Ankara Ostim ve İvedik Organize Sanayi Bölgelerinde iki ayrı işyerinde 3 Şubat 2011 tarihinde ardı ardına meydana gelen ve biri meslektaşımız 20 insanımızın hayatını kaybetmesine ve 50 üzerinde çalışanın da yaralanmasına yol açan patlamalar hepimizi derinden üzdü. Öncelikle, yaşamını yitiren canlarımızın yakınlarına başsağlığı, yaralananlara acil şifa diliyoruz.
Her yıl ülkemizde yaşanan ve binlerce insanımızın hayatını kaybettiği ve on binlercesinin yaralandığı, iş göremez durumda kaldığı iş cinayetlerinden birini daha bu kez Başkent‘in merkezinde gördük.

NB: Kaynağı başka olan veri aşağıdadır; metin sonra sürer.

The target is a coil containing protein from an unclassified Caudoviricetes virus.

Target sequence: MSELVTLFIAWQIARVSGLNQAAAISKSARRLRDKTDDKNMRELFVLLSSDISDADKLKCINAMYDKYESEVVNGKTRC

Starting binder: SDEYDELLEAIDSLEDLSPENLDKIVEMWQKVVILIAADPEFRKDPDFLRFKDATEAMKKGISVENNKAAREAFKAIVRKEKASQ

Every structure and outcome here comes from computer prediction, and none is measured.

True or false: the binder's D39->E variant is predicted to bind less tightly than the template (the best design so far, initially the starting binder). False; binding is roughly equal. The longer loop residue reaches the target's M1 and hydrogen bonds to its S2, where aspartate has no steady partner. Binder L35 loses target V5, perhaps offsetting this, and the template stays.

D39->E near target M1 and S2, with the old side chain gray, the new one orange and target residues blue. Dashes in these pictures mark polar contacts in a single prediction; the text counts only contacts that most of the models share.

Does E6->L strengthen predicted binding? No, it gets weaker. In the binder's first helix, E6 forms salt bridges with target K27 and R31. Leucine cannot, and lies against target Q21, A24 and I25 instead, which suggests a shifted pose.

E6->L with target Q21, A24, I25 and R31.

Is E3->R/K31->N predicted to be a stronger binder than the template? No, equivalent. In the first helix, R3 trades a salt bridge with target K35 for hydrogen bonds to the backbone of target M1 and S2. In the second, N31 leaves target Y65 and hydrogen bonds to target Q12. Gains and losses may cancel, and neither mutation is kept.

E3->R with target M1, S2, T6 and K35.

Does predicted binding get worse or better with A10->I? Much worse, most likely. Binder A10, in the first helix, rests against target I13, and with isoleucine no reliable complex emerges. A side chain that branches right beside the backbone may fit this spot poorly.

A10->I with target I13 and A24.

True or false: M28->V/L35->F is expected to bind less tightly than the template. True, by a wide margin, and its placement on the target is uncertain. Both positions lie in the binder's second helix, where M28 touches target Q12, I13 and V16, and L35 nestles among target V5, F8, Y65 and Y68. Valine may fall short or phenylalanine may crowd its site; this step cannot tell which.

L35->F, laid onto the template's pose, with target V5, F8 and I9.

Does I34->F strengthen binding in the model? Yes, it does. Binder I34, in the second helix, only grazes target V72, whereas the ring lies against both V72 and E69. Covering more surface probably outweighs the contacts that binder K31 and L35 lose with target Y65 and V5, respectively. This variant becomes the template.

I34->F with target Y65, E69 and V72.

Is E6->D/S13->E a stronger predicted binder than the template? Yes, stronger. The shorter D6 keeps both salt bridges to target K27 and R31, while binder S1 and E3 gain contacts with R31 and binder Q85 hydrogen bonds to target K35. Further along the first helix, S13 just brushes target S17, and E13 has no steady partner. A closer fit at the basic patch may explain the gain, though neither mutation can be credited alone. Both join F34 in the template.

Bu toplu cinayet ile birlikte sadece 2011 yılında hayatını kaybedenlerin sayısı 50‘yi aştı.
Söz konusu iki işyerinde meydana gelen patlamalar, ülkemizdeki işçi sağlığı ve iş güvenliği uygulamalarının yanlışlığını bir kez daha gözler önüne sermiştir. Siyasal iktidarın, işçi sağlığı ve iş güvenliği alanını piyasalaştırmaya yönelik bakış açısıyla, bu tür cinayetlerin birçok defa daha yaşanması ve insanımızın bu iş cinayetlerinde hayatlarını kaybetmeleri kaçınılmazdır.

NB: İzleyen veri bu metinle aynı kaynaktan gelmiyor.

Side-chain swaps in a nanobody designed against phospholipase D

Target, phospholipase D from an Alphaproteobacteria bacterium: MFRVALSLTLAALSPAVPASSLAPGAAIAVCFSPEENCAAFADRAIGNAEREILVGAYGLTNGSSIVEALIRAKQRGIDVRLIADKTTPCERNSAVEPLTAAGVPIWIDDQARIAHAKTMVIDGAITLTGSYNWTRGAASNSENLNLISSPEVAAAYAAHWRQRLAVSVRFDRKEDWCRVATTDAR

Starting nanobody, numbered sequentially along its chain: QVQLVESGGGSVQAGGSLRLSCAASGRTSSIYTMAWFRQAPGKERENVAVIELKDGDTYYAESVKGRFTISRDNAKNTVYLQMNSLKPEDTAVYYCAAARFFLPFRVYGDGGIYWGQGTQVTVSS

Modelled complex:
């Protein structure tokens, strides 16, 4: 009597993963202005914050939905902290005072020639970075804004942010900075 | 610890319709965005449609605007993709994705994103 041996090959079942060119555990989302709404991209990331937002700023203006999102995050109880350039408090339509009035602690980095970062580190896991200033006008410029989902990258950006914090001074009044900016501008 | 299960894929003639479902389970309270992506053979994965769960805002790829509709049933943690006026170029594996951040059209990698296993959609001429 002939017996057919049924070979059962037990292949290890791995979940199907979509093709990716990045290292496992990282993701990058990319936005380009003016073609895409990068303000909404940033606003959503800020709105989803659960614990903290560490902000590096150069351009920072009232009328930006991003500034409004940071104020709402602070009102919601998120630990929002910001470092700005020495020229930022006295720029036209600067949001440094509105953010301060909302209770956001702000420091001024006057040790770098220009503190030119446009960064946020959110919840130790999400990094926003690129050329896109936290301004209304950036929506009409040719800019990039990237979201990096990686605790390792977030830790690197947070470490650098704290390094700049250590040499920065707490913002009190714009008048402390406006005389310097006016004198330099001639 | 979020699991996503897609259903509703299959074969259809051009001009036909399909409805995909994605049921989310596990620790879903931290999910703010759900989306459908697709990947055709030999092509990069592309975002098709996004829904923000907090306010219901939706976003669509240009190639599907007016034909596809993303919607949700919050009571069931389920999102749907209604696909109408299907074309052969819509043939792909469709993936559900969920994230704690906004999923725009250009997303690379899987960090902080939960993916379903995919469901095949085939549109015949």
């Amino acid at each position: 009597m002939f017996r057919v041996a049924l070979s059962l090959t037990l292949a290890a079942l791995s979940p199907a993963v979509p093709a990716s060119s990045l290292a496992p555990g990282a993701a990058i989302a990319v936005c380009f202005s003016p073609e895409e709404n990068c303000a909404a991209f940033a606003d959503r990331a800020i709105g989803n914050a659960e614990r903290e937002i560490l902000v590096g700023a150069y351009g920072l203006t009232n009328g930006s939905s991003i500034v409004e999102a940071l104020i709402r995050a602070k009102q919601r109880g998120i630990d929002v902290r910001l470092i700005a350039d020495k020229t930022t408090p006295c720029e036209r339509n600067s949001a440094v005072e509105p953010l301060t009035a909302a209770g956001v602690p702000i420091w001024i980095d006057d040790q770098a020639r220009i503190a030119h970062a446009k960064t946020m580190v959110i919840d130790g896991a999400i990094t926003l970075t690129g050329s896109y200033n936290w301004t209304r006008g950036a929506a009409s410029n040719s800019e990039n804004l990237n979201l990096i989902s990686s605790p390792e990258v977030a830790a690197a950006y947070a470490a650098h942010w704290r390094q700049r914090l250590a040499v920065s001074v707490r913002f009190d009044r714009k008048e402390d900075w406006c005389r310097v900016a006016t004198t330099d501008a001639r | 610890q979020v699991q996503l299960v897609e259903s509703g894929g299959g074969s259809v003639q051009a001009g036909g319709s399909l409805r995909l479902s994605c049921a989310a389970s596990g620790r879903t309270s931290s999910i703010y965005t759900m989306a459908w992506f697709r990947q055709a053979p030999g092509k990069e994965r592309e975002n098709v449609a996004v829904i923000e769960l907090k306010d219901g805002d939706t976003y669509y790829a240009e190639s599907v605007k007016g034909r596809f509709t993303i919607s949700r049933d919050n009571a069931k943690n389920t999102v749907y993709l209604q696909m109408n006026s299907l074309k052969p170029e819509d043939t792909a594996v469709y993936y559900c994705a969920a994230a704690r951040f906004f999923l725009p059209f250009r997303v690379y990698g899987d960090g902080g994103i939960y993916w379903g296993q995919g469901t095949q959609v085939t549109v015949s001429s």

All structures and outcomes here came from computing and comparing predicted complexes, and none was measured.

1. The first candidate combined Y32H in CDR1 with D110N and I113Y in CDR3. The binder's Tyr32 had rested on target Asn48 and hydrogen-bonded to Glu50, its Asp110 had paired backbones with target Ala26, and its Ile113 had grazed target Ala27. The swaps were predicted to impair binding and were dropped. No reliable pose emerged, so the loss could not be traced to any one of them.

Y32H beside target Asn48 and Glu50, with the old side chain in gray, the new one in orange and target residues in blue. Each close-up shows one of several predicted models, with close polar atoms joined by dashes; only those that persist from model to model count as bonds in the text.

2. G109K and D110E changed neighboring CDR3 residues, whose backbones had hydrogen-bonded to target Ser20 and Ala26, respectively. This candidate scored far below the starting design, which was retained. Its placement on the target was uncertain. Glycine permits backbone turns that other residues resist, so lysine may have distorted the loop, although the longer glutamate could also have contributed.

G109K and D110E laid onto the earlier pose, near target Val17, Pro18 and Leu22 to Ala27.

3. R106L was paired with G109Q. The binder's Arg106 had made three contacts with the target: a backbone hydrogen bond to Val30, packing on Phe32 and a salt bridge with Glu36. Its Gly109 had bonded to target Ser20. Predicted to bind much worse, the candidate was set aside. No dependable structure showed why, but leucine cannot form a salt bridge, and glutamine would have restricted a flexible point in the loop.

Siyasal iktidarın ve ilgili bakanlığın iş cinayetleri yaşandıktan sonra yaptığı açıklamalar artık bizi şaşırtmamaktadır. Siyasi iktidar, iş yaşamındaki olumsuzlukları, ilkel çalışma koşullarını, taşeronlaştırmayı, iş güvencesiz çalıştırmayı, sendikasızlaştırmayı, kayıt dışılığı, denetim eksikliğini ve iş cinayetlerinin önemli temel nedenlerini tartışmak ve çözmek yerine, sorumluluğunu üzerinden atmaya çalışmaktadır.

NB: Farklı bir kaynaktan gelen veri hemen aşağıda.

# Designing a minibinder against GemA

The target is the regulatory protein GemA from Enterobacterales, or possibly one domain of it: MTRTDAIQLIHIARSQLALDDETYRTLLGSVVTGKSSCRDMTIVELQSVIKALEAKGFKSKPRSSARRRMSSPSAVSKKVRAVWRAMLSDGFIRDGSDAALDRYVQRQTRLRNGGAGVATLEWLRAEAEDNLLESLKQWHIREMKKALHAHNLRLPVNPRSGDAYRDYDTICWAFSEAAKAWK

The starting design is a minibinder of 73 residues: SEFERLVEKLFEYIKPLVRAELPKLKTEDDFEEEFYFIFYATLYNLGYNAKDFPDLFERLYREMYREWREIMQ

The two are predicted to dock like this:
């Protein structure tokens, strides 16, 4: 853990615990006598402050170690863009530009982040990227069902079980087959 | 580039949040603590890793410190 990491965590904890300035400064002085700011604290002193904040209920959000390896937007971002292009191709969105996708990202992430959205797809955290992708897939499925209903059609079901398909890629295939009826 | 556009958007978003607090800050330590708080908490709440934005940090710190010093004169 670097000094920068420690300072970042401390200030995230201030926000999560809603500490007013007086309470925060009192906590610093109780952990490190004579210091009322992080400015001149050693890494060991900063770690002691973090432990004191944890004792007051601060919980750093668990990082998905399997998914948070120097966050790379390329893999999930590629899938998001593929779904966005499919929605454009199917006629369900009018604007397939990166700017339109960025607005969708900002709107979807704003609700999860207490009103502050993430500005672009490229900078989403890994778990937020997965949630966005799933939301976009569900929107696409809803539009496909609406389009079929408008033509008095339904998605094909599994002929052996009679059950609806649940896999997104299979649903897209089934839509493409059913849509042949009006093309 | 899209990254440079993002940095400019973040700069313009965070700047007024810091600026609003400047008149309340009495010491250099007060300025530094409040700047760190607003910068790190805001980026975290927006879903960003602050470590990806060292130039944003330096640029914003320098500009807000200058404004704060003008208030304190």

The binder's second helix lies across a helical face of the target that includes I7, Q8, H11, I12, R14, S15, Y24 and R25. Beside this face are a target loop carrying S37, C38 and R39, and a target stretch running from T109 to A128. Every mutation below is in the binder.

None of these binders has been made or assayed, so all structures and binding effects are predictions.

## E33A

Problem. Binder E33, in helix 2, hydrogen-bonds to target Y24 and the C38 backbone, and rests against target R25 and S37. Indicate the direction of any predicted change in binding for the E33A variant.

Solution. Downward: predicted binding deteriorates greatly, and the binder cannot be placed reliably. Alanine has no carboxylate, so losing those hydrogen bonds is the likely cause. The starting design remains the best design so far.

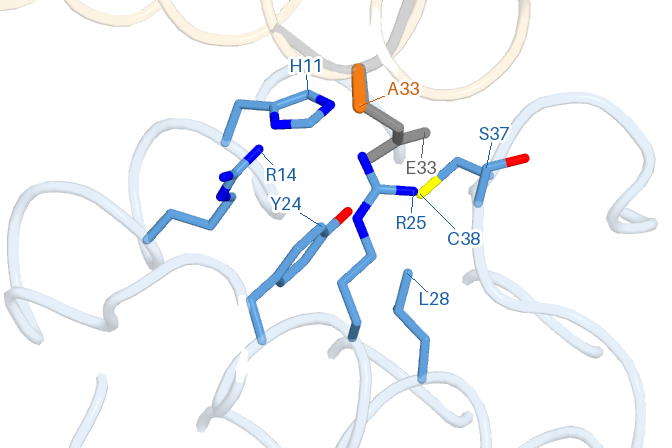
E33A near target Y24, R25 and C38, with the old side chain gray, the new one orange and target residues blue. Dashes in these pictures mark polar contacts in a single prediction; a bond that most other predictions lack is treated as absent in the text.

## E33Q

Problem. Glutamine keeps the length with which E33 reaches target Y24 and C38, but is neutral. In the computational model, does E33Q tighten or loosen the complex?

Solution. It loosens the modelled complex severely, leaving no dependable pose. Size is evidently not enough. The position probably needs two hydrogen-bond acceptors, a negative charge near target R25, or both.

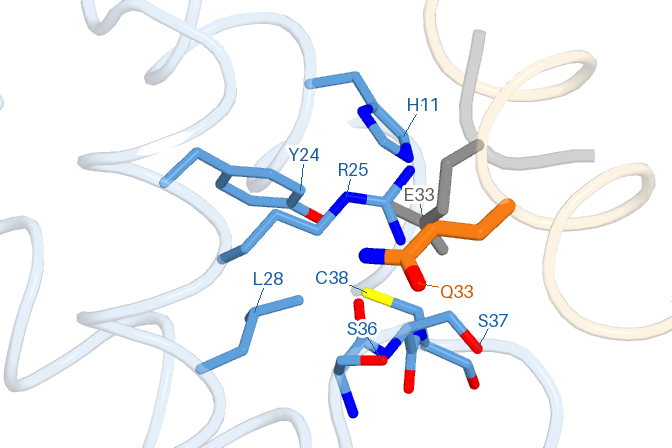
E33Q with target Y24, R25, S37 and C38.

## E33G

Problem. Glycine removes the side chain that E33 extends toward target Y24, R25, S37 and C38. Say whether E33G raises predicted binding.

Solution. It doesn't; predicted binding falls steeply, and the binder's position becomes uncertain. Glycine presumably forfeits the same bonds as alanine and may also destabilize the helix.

Uzun zamandan beri gündemde olan, tüm çalışma alanını kapsayan, demokratik katılımcı bir işçi sağlığı ve iş güvenliği ile ilgili yasal mevzuat tüm ısrarlarımıza rağmen çıkarılmamaktadır. Mevcut yasal düzenlemelerin yetersizliklerini söylememize ve yanlışlıklarını yargıya taşımamıza, konu ile ilgili Çalışma ve Sosyal Güvenlik Bakanlığı‘na defalarca görüşlerimizi iletmemize rağmen, görüşlerimiz dikkate alınmamaktadır.
Bizi dikkate almayan Siyasal iktidara ve ilgili bakanlığına soruyoruz: Ostim ve İvedik‘ten sonra; iş cinayetlerinde sıra nerede ve kimde? Bakanlık bu soruyu yanıtlamak zorundadır.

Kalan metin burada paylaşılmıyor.